Coalition of Franchisee Associations

April 1, 2023

Franchise Times on California Style Franchise Legislation

“Don’t expect business to be the place you solve societal problems,” he said. “It’s not that businesses won’t be part of the solution. It’s that you can’t do it on the backs of business alone.”

Attorneys eye "Californication" bills

6 comments:

Anonymous said...

NOT one Franchisor has decided to not expand in California. NOT ONE! Its a scare tactic by the pro franchisor IFA to decieve and mislead the public.

Richard Adams said...

That's true but it's a threat that the IFA has been using for several decades. To the best of my knowledge, no franchisee-friendly legislation has been in force long enough to test the franchisor as to whether they'd actually cut back on expansion.
But it's not about impressing the public, it's about scaring the hell out of the franchisees so they'll get behind the IFA's efforts to kill the legislation.
Imagine paying a premium for a territory or the like and then having your franchisor shut down expansion.
As for larger, more mature brands, like McDonald's - McDonald's can claim they won't expand in California but that's a no-brainer since there's little room for new locations in the Golden State. McDonald's considers the rewrite of a franchise as a new franchise so they can just decline to issue a new franchise for those locations that come to the end of their term. That's some serious stuff for a franchisee who's built up equity in an ongoing business and suddenly that business is no longer ongoing.
.

Anonymous said...

the IFA is not a franchisees friend.

Anonymous said...

IFA just added 3 large multi-unit franchisees to its board, and two of them are also attorneys.
Lets see if the IFA actually listens to what they say.

Anonymous said...

McDonald’s recent legislative webcast was the worst veiled threat I’ve ever heard. There were so many things wrong with it. Here’s my top three and they all are because our US president has zero emotional intelligence.

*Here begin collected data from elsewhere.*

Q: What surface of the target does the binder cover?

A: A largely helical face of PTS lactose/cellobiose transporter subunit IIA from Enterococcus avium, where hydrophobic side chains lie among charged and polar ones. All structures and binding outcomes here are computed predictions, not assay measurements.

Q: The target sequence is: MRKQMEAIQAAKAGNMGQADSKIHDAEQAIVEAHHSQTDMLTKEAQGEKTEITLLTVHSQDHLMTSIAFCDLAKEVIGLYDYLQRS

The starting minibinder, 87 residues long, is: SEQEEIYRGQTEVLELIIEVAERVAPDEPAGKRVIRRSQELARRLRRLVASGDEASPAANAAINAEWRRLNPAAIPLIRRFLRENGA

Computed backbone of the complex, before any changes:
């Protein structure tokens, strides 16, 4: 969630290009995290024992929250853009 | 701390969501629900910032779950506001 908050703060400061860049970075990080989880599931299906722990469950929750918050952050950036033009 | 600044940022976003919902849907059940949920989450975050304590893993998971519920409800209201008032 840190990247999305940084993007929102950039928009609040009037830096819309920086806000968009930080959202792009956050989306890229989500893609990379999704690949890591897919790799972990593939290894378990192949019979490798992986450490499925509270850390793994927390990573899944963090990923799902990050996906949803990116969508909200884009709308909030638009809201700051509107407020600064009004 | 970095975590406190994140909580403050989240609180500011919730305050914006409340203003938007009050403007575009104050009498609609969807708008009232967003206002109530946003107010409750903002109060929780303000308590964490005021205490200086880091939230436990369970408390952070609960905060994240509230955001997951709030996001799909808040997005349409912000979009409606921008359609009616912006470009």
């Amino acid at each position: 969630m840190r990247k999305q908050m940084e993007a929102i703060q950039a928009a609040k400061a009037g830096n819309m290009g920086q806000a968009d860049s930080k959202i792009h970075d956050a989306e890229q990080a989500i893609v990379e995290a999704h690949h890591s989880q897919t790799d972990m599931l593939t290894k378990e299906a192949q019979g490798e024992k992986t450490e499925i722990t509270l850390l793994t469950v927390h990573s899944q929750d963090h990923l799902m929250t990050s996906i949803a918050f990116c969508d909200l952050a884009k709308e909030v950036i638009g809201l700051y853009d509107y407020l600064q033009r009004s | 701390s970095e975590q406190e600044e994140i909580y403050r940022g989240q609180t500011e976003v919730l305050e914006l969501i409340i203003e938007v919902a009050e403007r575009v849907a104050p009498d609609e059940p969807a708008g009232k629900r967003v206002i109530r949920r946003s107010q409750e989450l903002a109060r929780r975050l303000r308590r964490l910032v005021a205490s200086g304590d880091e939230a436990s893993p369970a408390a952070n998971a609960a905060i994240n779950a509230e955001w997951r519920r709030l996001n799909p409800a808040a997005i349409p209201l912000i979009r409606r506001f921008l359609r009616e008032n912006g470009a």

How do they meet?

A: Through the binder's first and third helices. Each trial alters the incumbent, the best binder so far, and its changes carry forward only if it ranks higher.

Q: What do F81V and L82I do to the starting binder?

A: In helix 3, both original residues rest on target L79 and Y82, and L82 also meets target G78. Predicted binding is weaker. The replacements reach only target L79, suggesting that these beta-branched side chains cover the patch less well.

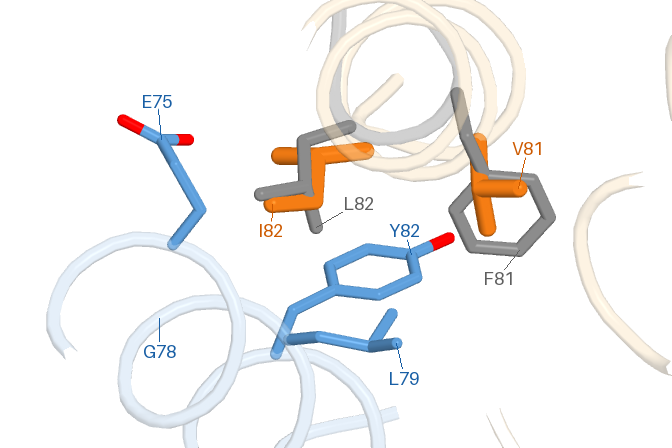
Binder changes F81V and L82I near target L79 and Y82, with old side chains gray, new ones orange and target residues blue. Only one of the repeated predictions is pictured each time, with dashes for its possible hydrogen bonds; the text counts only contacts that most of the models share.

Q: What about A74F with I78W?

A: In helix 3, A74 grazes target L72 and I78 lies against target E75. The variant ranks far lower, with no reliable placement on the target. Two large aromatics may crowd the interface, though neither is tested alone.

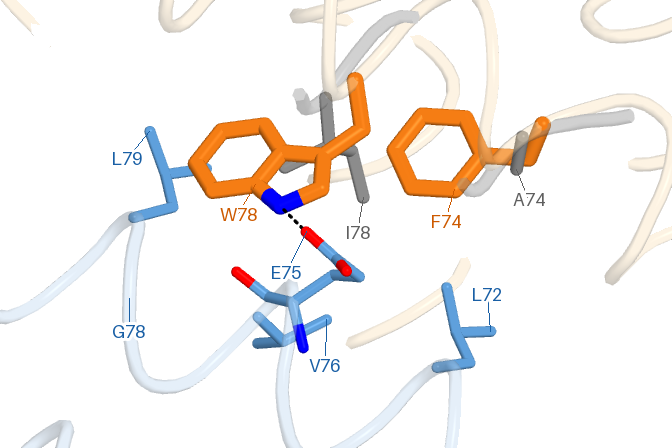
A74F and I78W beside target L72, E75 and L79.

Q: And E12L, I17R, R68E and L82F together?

1) roi numbers stated were not accurate
2) risk/reward statements while true, we’re poorly articulated and didn’t understand its audience
3) don’t tell me. Or anyone how to think or vote.

Trying to scare me into aligning with McDonald’s corporate via risk and reward and saying we/I need to support certain legislation is absolutely bullshit. I don’t trust our government. And I don’t trust McDonald’s SLT. Unfortunately I’m trying to figure out who is the least evil. And McDonald’s SLT seems to be the worst at this point.

Anonymous said...

One of the new IFA board members is one of the proponents of that California franchise legislation. Weird, but true.
Lets see if IFA can change its tune to help franchisees.